Li Lin, Zhang Mengxing, Liu Tiantian, Li Jing, Sun Shili, Chen Junjie, Liu Zhenmi, Zhang Zhirong, Zhang Ling
Institute of Systems Epidemiology, West China School of Public Health and West China Fourth Hospital, Sichuan University, Chengdu 610041, China.
Med-X center for Materials, College of Polymer Science and Engineering, Sichuan University, Chengdu 610065, China.
Acta Biomater. 2022 Dec;154:454-466. doi: 10.1016/j.actbio.2022.10.008. Epub 2022 Oct 12.

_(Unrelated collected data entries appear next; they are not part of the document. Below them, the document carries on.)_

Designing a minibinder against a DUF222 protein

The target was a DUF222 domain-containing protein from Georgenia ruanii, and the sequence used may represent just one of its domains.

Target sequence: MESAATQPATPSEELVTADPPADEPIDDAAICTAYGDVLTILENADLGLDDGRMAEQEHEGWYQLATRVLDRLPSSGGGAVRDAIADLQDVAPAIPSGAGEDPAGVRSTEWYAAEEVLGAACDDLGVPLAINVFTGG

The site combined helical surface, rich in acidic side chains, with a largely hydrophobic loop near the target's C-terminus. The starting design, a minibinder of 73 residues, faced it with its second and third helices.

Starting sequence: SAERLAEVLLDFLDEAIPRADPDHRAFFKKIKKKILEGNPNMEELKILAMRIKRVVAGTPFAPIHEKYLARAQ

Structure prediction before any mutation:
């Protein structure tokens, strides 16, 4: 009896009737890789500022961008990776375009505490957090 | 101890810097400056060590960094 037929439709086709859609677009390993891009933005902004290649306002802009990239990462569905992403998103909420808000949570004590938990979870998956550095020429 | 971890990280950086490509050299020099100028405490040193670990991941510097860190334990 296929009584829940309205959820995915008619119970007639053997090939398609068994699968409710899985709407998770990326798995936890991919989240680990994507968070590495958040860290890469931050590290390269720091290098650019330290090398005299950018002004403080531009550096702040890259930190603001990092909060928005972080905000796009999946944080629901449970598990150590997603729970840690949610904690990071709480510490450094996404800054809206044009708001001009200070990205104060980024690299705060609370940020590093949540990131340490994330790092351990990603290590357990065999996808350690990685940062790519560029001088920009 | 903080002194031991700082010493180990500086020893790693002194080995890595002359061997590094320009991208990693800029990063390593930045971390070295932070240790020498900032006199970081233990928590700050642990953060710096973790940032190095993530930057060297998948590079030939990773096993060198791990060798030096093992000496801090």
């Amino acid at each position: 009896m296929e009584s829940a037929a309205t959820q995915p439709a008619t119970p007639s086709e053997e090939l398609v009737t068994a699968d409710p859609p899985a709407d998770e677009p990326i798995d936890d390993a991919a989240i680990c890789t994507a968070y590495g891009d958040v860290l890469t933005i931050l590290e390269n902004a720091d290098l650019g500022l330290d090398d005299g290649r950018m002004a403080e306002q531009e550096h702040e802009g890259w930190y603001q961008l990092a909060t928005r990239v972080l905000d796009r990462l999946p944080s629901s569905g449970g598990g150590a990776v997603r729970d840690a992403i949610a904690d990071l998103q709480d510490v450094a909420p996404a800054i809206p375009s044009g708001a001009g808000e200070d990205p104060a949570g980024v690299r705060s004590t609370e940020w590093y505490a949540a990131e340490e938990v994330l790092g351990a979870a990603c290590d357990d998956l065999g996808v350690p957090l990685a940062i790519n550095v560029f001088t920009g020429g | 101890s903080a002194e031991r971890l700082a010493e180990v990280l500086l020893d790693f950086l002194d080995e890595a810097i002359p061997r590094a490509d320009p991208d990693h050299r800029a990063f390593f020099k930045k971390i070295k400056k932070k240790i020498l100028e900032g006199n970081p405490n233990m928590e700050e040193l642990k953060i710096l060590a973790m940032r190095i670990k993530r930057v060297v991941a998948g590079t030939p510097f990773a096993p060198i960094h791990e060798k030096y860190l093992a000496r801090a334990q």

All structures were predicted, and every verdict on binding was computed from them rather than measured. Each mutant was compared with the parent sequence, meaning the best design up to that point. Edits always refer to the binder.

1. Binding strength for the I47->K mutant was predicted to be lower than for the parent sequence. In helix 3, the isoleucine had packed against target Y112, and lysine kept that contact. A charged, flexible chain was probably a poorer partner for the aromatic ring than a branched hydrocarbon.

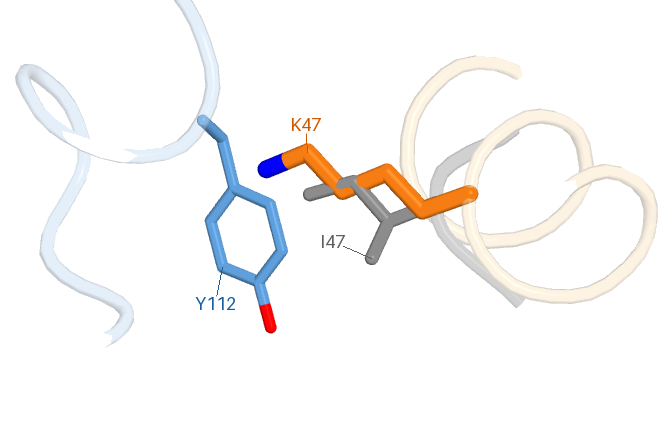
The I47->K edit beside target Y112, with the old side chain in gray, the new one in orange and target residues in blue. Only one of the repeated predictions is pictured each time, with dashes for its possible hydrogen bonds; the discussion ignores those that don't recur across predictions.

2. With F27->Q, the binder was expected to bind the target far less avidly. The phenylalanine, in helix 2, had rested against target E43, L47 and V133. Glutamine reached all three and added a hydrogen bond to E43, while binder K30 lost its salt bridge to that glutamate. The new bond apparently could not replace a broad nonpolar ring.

Photothermal therapy (PTT) was reported to induce synergistic immunogenic cell death (ICD) which may convert tumor cells into "therapeutic vaccines". However, this is often insufficient to prevent tumor recurrence, in part because of the immunosuppressive microenvironment in tumors. Therefore, remodeling tumor microenvironment is of great importance to enhance the therapeutic efficacy of PTT. We herein fabricated a versatile nano-photosensitizer by assembling quercetin and Ferrum ion (QFN). The released quercetin from QFN could reduce programmed death ligand 1 (PD-L1) in tumor cells by inhibiting the phosphorylation of JAK2 and STAT3, and reshape extracellular matrix (ECM) by down-regulating α-SMA fibroblast in tumors. Moreover, QFN could capture tumor antigen and deliver it to the tumor-draining lymph nodes after PTT, which further enhanced the activation of antigen-presenting cells. As a result, QFN-based PTT eliminated melanoma and induced long-term immune memory to prevent tumor metastasis and recurrence. This study provides an effective and translationally feasible photothermic agent for photothermal/immunotherapy. STATEMENT OF SIGNIFICANCE: The efficacy of photothermal therapy (PTT) in cancer treatment is often limited by the immunosuppressive microenvironment in tumors. Herein, we prepared a versatile photosensitizer by assembling quercetin and Ferrum ion (QFN). Upon near-infrared light irradiation, QFN-PTT induced cancer cells destruction and tumor antigen release. QFN then captured antigen and delivered it to the tumor-draining lymph nodes, thus promoting dendritic cell maturation and T cells activation. Quercetin released from QFN in tumors improved T cells infiltration and activation in tumor by regulating immunosuppressive microenvironment. The QFN-PTT-treated mice exhibited significantly elongated survival time, and gained strong anti-tumor immune memory to prevent tumor metastasis and recurrence. Thus, this work provided a simple and versatile photothermic agent, and it has important implications for designing effective and translationally feasible photosensitizers for PTT.
据报道,光热疗法(PTT)可诱导协同免疫原性细胞死亡(ICD),这可能会将肿瘤细胞转化为“治疗性疫苗”。然而,这往往不足以防止肿瘤复发,部分原因是肿瘤中的免疫抑制微环境。因此,重塑肿瘤微环境对于提高PTT的治疗效果至关重要。我们在此通过组装槲皮素和铁离子(QFN)制备了一种多功能纳米光敏剂。从QFN释放的槲皮素可通过抑制JAK2和STAT3的磷酸化来降低肿瘤细胞中的程序性死亡配体1(PD-L1),并通过下调肿瘤中的α-SMA成纤维细胞来重塑细胞外基质(ECM)。此外,QFN可捕获肿瘤抗原并在PTT后将其递送至肿瘤引流淋巴结,这进一步增强了抗原呈递细胞的活化。结果,基于QFN的PTT消除了黑色素瘤并诱导了长期免疫记忆以防止肿瘤转移和复发。本研究为光热/免疫治疗提供了一种有效且具有转化可行性的光热剂。意义声明:光热疗法(PTT)在癌症治疗中的疗效通常受到肿瘤中免疫抑制微环境的限制。在此,我们通过组装槲皮素和铁离子(QFN)制备了一种多功能光敏剂。在近红外光照射下,QFN-PTT诱导癌细胞破坏和肿瘤抗原释放。然后QFN捕获抗原并将其递送至肿瘤引流淋巴结,从而促进树突状细胞成熟和T细胞活化。肿瘤中从QFN释放的槲皮素通过调节免疫抑制微环境改善了肿瘤中T细胞的浸润和活化。经QFN-PTT治疗的小鼠存活时间显著延长,并获得了强大的抗肿瘤免疫记忆以防止肿瘤转移和复发。因此,这项工作提供了一种简单且多功能的光热剂,并且对于设计用于PTT的有效且具有转化可行性的光敏剂具有重要意义。